[Recorded data]
#####

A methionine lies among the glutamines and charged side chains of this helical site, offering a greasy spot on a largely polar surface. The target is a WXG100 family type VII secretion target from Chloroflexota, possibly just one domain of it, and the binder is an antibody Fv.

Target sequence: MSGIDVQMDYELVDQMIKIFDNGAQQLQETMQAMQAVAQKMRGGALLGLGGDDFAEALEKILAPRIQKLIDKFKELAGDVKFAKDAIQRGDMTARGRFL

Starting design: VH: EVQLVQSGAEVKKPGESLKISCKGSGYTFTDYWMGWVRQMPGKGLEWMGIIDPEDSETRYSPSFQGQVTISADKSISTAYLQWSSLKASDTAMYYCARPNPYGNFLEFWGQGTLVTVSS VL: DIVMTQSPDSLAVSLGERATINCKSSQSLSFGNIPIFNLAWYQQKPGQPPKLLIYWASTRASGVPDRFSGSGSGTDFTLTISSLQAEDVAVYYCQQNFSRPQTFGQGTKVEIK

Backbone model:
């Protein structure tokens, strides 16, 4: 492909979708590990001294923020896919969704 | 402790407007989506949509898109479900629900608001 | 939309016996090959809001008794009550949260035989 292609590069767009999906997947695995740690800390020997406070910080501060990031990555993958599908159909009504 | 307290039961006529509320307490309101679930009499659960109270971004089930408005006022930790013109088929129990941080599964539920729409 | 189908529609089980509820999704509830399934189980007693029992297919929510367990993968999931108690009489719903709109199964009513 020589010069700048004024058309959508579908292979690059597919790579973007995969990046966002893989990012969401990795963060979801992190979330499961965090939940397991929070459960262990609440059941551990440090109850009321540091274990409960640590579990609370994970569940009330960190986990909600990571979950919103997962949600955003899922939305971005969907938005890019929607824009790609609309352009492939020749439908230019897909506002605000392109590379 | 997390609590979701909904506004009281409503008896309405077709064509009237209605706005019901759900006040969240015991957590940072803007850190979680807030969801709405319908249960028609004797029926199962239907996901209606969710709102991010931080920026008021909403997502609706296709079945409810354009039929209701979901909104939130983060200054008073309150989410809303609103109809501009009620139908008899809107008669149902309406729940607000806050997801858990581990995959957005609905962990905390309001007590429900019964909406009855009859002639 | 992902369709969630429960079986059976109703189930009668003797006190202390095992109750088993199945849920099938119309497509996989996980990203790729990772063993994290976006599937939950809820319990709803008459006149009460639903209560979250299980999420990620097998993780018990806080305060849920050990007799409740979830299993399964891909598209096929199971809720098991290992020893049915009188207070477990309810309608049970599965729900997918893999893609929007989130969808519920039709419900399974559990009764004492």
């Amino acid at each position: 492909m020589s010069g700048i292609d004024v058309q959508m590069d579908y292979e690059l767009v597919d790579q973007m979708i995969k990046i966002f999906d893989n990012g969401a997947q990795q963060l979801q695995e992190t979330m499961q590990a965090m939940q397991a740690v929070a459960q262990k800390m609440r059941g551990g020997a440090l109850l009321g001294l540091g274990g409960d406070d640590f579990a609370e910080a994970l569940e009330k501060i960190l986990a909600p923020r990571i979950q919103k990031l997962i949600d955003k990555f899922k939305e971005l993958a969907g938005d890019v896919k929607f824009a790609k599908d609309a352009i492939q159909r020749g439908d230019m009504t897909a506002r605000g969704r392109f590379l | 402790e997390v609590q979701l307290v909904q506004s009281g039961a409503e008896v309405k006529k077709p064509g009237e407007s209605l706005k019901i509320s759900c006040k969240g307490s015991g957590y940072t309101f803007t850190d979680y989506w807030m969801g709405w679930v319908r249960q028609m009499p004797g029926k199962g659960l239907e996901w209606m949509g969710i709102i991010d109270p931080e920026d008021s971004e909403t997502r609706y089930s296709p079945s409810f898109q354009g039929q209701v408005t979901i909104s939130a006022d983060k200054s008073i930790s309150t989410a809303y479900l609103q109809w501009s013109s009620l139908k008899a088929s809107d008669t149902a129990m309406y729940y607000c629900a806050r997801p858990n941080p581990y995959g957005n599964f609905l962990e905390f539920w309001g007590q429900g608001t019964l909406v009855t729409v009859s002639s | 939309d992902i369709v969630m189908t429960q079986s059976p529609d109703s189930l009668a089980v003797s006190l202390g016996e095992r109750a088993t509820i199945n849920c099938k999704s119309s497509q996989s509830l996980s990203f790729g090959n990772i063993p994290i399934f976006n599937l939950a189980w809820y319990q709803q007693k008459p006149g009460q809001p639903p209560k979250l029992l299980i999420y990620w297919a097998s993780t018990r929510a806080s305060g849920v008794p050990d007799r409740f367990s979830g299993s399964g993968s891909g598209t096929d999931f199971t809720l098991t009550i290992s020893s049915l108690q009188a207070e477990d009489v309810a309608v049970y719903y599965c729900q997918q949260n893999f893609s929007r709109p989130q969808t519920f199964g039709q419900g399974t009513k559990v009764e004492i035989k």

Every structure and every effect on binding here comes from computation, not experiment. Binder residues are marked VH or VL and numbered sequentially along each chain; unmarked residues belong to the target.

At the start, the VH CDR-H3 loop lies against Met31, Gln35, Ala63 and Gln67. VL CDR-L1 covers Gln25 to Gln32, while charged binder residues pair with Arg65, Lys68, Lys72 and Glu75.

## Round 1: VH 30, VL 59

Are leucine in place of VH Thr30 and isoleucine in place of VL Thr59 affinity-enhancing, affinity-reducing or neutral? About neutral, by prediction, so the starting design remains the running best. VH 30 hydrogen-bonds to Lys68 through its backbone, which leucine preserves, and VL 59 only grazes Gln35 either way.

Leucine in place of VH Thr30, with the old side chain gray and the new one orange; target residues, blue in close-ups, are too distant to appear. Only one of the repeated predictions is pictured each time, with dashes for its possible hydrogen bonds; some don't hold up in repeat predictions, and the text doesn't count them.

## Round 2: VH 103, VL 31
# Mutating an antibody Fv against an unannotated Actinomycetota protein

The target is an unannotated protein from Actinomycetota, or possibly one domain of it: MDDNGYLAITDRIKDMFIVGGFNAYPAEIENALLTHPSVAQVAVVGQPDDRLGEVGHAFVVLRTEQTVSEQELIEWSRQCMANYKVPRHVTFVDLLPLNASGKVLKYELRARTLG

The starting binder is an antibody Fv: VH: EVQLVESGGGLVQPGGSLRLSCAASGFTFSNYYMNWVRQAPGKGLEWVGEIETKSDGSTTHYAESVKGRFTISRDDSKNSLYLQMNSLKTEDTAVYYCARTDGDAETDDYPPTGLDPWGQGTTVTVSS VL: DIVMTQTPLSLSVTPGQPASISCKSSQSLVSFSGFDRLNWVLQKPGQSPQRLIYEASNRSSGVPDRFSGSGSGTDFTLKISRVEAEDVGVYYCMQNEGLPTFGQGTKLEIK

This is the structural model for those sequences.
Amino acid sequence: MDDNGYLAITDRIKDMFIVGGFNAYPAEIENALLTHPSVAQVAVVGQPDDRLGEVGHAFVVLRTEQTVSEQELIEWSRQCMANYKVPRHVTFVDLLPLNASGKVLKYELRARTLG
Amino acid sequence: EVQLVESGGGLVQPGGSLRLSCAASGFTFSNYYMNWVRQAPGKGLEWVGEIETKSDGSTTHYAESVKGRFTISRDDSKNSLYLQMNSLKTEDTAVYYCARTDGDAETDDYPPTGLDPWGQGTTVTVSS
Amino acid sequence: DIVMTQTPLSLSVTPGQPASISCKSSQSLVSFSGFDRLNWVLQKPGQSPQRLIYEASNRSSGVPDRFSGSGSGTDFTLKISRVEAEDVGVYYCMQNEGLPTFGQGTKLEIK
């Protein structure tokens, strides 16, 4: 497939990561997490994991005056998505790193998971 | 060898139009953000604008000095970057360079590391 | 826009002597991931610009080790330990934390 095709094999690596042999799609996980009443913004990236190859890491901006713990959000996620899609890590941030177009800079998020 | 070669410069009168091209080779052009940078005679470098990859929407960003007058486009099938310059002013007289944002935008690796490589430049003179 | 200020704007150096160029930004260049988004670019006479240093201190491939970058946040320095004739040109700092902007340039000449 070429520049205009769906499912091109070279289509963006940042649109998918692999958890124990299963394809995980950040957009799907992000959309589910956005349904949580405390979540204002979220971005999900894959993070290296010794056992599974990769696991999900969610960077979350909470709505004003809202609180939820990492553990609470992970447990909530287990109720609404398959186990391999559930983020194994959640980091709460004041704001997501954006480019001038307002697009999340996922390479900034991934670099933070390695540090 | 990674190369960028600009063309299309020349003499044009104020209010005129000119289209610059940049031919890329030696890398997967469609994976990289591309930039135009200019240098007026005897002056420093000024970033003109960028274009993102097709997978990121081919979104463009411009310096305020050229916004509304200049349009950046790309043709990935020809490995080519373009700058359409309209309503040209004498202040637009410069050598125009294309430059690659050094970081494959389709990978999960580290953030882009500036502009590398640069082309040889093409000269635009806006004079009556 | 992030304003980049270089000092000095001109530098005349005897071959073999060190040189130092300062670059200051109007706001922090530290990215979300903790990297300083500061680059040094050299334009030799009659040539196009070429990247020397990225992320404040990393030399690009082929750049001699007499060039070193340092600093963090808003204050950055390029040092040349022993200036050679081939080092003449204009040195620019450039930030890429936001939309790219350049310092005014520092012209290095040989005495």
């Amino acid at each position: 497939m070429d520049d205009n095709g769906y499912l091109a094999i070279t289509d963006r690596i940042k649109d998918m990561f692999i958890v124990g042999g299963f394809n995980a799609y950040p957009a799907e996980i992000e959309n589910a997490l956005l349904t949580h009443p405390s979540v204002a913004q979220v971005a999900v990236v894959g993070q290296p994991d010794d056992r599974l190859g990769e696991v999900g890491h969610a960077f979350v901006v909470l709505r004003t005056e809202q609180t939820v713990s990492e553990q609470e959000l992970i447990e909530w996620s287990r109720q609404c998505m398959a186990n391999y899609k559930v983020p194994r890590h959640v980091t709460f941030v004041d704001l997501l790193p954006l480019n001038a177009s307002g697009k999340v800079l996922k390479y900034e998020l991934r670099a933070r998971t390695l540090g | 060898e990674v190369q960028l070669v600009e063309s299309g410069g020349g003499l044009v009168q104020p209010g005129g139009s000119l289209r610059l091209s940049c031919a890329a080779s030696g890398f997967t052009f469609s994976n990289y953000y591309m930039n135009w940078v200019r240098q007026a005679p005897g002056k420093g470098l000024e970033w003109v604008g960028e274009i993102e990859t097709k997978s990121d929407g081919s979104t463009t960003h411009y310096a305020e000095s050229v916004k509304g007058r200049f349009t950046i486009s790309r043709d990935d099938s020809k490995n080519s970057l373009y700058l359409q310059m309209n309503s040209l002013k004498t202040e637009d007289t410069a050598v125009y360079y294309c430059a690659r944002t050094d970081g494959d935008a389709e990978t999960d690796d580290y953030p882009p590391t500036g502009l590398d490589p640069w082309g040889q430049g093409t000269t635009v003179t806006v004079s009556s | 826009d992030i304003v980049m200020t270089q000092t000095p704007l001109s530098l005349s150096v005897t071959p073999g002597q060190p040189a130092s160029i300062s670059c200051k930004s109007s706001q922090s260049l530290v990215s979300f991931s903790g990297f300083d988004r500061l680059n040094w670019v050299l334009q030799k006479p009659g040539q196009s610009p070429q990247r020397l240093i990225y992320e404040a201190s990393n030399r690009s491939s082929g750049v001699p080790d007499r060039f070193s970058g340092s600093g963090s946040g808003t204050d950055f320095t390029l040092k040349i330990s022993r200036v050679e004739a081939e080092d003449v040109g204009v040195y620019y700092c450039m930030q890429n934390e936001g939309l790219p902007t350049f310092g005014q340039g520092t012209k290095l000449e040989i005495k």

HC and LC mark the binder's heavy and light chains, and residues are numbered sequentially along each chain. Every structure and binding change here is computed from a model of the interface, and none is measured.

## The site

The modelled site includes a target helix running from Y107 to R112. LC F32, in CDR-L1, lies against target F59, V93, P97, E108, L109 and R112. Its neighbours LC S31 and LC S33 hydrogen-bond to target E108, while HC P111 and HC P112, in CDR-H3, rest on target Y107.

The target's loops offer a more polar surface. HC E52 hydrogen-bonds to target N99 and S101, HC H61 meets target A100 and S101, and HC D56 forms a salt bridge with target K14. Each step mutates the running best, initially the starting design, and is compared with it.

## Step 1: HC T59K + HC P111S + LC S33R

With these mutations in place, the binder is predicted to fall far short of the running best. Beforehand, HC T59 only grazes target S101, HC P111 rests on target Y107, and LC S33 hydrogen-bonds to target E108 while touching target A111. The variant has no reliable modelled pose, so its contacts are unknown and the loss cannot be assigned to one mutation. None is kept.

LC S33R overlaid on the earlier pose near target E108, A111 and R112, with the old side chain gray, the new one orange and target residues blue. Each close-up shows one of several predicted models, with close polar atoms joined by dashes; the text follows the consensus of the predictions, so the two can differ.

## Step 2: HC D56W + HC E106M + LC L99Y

#####

EXERCISE: Using the records, report how many lines contain the word "pose", adding no other text.

OUTPUT FOR THIS EXERCISE: 2